Another major success for both organizations is our emergency preparedness and response assistance. ATSDR works closely with EPA and the Coast Guard to provide immediate public health guidance in emergency events such as industrial and other toxic substance releases related to the storage, disposal, and transport of these substances. A recent example of this was the removal of mercury-based gas regulators from 400,000 residences in the Detroit and Chicago metropolitan areas. Mercury had inadvertently been released from these regulators into residences. NCEH’s emergency preparedness and response capabilities include natural and technologic disaster assistance, response to bioterrorism threats, bioterrorism preparedness planning and readiness activities, and response to complex international humanitarian emergencies involving refugee populations. The health and financial cost consequences of disasters can be enormous and can be reduced by applying the same epidemiology, surveillance, and public health service delivery techniques that are applied to infectious disease prevention activities. NCEH collaborates with FEMA after natural disasters, including assessing health and medical needs immediately post-disaster and providing surveillance and epidemiologic support in response and recovery phases. NCEH’s National Pharmaceutical Stockpile Program is a national pharmaceutical asset, maintaining drugs, medical equipment and supplies, and antidotes for use in terrorist events that may occur in the United States.

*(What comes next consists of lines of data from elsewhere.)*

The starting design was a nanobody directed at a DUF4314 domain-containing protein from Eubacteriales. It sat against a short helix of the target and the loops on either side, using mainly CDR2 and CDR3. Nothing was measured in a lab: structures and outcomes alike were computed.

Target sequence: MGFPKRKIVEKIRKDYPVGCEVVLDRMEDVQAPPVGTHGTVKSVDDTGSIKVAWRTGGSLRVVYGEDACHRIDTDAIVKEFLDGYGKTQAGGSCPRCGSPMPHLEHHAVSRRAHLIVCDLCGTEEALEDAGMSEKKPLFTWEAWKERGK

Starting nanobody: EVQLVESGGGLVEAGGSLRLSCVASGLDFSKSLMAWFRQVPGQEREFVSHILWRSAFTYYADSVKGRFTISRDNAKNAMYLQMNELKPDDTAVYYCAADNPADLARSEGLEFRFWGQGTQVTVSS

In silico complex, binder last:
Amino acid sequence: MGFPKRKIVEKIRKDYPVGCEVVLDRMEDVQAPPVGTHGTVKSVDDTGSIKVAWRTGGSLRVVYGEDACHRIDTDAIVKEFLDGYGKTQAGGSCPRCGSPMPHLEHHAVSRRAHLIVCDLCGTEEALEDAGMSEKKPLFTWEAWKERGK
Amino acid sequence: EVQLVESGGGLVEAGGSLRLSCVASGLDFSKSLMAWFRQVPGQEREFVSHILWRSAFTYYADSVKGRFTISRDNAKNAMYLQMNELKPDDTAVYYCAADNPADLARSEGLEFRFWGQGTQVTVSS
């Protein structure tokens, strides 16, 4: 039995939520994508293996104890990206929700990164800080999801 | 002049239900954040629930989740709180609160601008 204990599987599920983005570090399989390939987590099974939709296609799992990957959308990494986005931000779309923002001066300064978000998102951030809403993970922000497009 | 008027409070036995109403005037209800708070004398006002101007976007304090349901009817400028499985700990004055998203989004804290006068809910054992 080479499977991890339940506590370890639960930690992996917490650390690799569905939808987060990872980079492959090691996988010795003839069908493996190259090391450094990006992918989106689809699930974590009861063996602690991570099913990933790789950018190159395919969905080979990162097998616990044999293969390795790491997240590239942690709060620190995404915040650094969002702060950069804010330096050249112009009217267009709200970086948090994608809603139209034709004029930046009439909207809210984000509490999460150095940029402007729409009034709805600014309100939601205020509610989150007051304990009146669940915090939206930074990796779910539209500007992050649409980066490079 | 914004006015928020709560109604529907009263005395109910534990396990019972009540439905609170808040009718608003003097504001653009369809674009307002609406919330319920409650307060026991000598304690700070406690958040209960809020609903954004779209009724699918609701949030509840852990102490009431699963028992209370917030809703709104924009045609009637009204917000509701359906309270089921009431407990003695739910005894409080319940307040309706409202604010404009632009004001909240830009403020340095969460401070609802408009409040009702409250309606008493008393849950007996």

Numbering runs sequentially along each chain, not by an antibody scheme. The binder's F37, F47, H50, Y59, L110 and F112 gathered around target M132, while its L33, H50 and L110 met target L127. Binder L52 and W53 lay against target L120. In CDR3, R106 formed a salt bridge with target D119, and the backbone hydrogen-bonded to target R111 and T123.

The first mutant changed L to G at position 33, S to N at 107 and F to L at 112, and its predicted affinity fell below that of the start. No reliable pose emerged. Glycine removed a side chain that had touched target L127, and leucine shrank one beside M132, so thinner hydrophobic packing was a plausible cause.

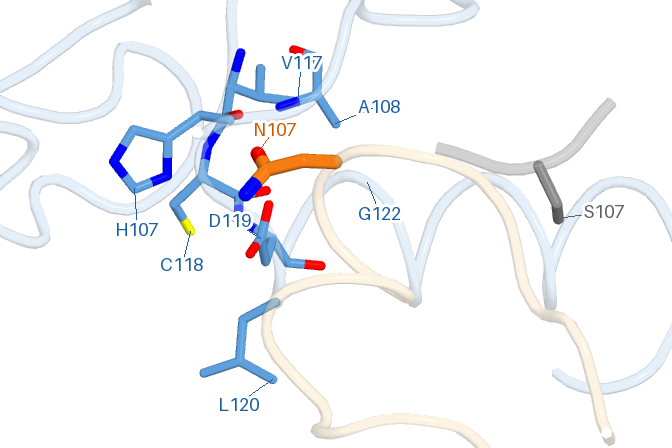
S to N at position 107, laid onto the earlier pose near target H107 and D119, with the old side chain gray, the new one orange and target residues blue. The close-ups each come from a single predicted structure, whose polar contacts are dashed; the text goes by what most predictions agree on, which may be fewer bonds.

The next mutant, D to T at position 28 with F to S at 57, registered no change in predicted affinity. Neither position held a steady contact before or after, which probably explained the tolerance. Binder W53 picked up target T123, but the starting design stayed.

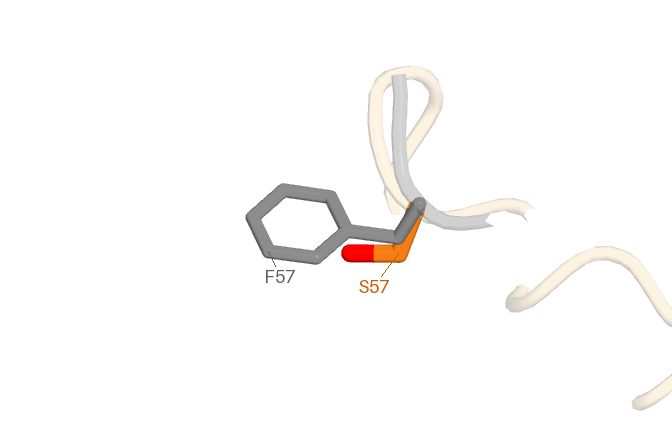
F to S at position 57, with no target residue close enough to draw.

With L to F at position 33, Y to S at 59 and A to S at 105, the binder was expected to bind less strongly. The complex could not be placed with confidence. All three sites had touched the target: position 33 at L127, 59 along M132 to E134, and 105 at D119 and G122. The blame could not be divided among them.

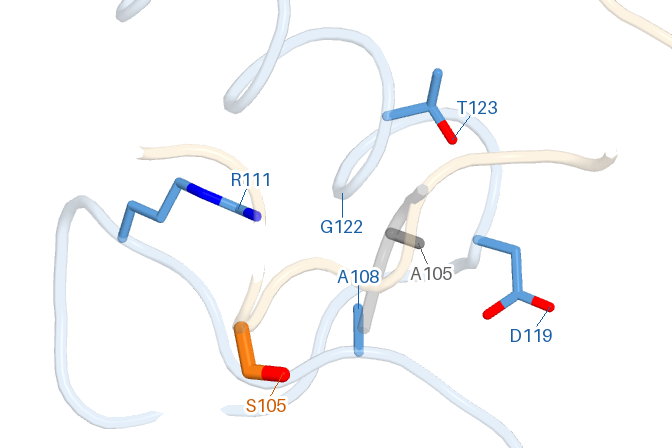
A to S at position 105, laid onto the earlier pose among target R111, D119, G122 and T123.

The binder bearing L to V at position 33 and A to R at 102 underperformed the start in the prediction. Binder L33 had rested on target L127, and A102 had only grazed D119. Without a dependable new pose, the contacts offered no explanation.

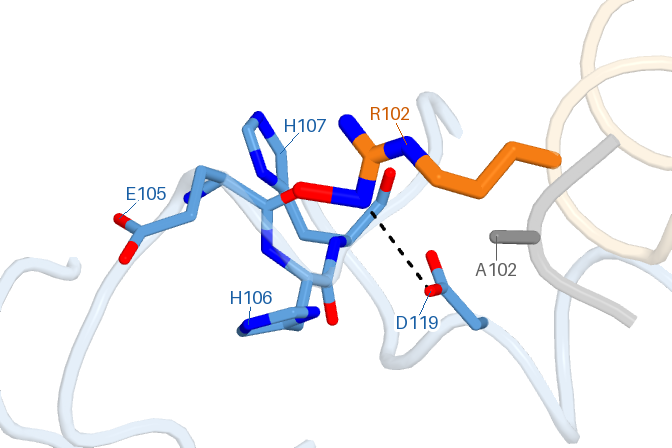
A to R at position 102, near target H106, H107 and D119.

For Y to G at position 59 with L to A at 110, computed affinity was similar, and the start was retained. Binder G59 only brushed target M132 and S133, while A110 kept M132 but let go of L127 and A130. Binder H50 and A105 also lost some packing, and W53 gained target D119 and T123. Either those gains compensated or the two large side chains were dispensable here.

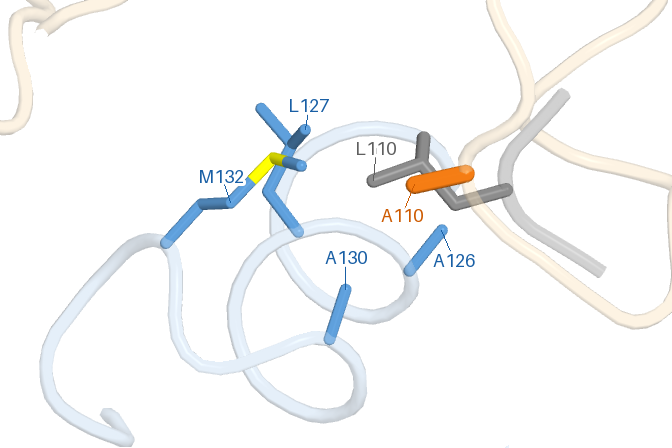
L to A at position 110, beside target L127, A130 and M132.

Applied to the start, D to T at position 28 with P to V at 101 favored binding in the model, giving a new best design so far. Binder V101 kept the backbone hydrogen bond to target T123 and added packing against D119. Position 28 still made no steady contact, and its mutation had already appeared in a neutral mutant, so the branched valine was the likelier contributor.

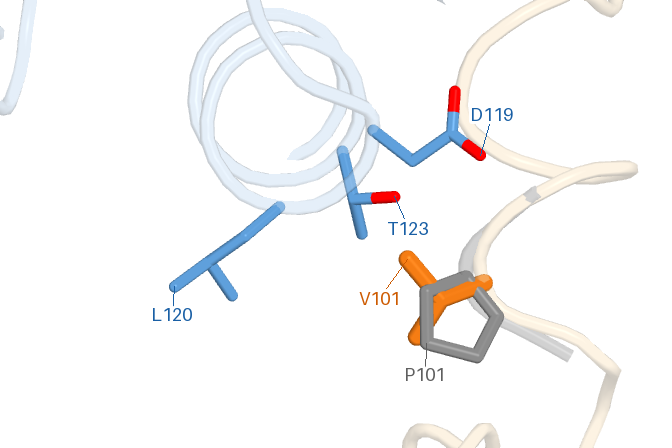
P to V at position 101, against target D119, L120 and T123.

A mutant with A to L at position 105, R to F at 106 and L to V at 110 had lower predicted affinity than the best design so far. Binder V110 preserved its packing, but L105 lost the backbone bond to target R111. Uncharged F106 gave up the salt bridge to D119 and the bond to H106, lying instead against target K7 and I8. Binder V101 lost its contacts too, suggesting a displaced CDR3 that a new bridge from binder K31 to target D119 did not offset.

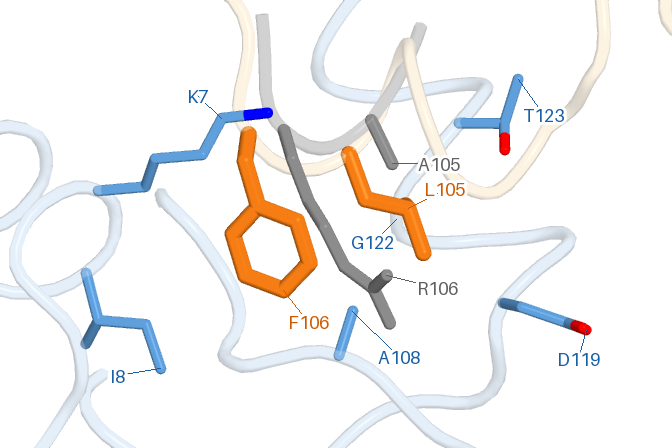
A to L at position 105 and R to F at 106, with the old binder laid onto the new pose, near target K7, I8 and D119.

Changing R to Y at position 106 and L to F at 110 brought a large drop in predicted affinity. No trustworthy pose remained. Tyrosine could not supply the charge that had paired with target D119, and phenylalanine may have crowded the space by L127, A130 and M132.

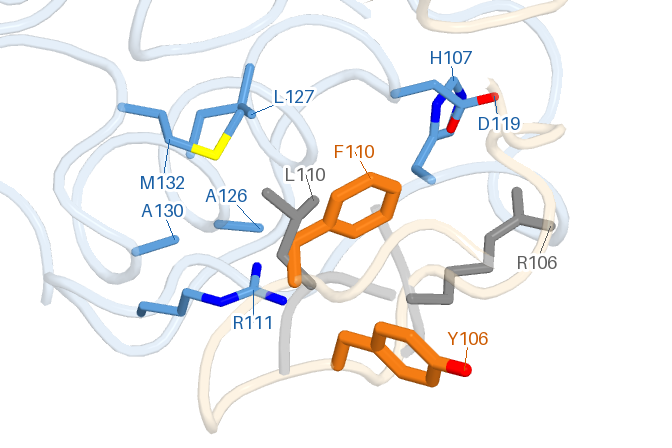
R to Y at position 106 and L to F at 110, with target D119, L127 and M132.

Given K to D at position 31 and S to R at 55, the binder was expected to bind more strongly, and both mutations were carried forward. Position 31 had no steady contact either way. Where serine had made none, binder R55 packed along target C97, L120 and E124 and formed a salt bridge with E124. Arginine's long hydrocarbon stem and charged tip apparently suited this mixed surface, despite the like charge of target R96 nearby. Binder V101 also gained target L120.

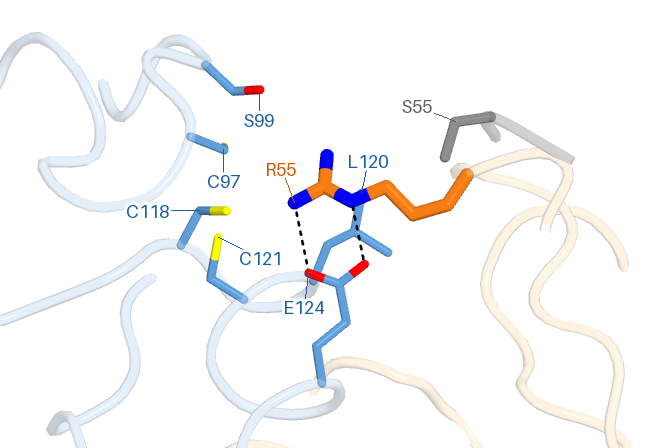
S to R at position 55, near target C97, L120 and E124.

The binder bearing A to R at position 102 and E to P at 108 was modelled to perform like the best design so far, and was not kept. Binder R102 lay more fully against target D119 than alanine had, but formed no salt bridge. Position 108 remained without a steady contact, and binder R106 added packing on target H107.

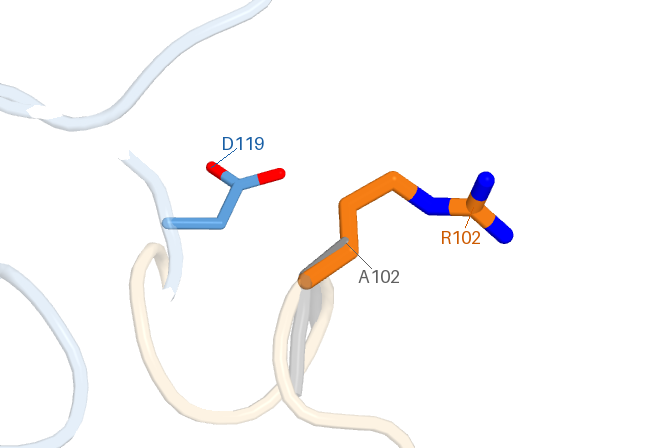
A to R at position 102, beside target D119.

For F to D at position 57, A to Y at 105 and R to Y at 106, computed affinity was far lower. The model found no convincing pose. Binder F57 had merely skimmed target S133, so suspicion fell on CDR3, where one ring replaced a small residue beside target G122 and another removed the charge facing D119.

In FY 2000, NCEH staff participated in teams responding to hurricanes that affected seven States and Puerto Rico, established the National Pharmaceutical Stockpile Program, were instrumental in ensuring the implementation of mass immunization campaigns in Kosovo, and are developing cross-cultural indicators of refugee health status from data collected at over 40 refugee camps throughout the world.

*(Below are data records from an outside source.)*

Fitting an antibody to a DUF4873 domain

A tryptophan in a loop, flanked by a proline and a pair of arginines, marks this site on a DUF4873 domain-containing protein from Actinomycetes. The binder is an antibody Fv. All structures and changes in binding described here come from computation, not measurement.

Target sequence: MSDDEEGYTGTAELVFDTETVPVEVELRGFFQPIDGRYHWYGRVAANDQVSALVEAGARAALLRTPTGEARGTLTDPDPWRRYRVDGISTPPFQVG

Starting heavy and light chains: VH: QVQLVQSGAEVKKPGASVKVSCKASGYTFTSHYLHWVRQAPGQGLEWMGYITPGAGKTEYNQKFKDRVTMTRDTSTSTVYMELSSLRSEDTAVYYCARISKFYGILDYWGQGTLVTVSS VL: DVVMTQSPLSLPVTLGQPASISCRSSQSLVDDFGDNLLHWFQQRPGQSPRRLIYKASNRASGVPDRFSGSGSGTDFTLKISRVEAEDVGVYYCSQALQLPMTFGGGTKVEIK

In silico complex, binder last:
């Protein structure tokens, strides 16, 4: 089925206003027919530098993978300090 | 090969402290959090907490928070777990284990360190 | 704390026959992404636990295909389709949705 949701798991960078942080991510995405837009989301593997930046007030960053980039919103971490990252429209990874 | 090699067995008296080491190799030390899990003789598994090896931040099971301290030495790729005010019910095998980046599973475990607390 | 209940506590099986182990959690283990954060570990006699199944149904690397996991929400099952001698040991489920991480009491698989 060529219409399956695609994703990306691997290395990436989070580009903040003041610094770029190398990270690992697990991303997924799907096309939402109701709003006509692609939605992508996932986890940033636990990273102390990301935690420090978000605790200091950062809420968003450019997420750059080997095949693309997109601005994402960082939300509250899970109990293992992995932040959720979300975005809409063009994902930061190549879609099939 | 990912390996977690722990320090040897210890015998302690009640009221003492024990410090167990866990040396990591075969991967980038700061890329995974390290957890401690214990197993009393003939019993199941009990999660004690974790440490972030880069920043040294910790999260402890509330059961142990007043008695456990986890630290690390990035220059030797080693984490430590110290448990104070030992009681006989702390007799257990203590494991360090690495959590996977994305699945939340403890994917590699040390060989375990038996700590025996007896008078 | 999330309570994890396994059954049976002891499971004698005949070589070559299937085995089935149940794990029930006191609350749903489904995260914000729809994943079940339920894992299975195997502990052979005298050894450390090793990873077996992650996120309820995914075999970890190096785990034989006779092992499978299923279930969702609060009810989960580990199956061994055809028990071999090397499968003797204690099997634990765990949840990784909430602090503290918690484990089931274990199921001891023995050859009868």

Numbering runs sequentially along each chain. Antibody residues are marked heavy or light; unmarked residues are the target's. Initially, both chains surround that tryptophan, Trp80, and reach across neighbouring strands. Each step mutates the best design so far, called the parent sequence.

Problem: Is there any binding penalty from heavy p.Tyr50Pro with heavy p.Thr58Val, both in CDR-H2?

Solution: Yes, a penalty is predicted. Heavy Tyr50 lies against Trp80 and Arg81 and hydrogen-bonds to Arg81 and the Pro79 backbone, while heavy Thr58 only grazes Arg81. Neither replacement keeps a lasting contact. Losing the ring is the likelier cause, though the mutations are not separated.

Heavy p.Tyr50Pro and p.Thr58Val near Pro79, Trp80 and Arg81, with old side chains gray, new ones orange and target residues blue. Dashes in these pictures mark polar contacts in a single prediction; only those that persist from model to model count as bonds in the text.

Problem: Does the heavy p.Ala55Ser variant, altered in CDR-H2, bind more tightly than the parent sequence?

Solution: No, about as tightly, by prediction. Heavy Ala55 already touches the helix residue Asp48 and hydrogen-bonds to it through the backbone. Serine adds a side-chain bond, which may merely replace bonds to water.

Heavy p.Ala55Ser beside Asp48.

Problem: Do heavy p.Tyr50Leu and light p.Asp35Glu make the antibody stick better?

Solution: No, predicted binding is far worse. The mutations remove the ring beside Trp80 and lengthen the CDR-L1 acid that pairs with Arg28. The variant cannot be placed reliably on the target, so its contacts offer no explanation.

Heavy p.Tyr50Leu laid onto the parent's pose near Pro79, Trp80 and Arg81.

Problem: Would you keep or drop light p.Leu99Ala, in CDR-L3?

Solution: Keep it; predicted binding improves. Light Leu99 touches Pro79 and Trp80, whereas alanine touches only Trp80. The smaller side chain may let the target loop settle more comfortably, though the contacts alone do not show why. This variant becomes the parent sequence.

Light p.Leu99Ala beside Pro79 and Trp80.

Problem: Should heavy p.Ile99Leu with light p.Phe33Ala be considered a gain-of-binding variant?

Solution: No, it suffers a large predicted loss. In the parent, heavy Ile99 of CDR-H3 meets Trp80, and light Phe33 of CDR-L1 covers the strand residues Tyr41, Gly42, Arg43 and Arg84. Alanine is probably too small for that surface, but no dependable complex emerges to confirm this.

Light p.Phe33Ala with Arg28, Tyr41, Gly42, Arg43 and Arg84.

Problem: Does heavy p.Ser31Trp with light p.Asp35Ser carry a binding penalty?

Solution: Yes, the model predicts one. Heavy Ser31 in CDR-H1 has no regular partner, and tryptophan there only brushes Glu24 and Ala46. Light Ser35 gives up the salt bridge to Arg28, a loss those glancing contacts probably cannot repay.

NCEH has served as the central laboratory for the National Health and Nutrition Examination Survey (NHANES). This survey has provided the data showing the decrease of blood lead levels in the general population which correlated with the decrease in lead in gasoline and lead-soldered seams in domestic food cans. Currently, NCEH in its Report on Human Exposure to Environmental Chemicals, has provided the levels of 27 environmental toxicants in the general population in the United States. These background data will provide trend information by which we can evaluate the effectiveness of regulations and determine populations potentially at high risk because of high exposure levels. NCEH is using ATSDR’s toll-free phone system and its ToxFAQs to provide additional information to the public.

NCEH and ATSDR, along with their colleagues at EPA and the Council of State and Territorial Epidemiologists, are leading a collaborative effort to identify environmental public health indicators for use in tracking environmental exposures and adverse health effects at the national and State levels. NCEH and ATSDR scientists also collaborate on radiation exposure and health effects research projects at nuclear weapon production facilities in the United States.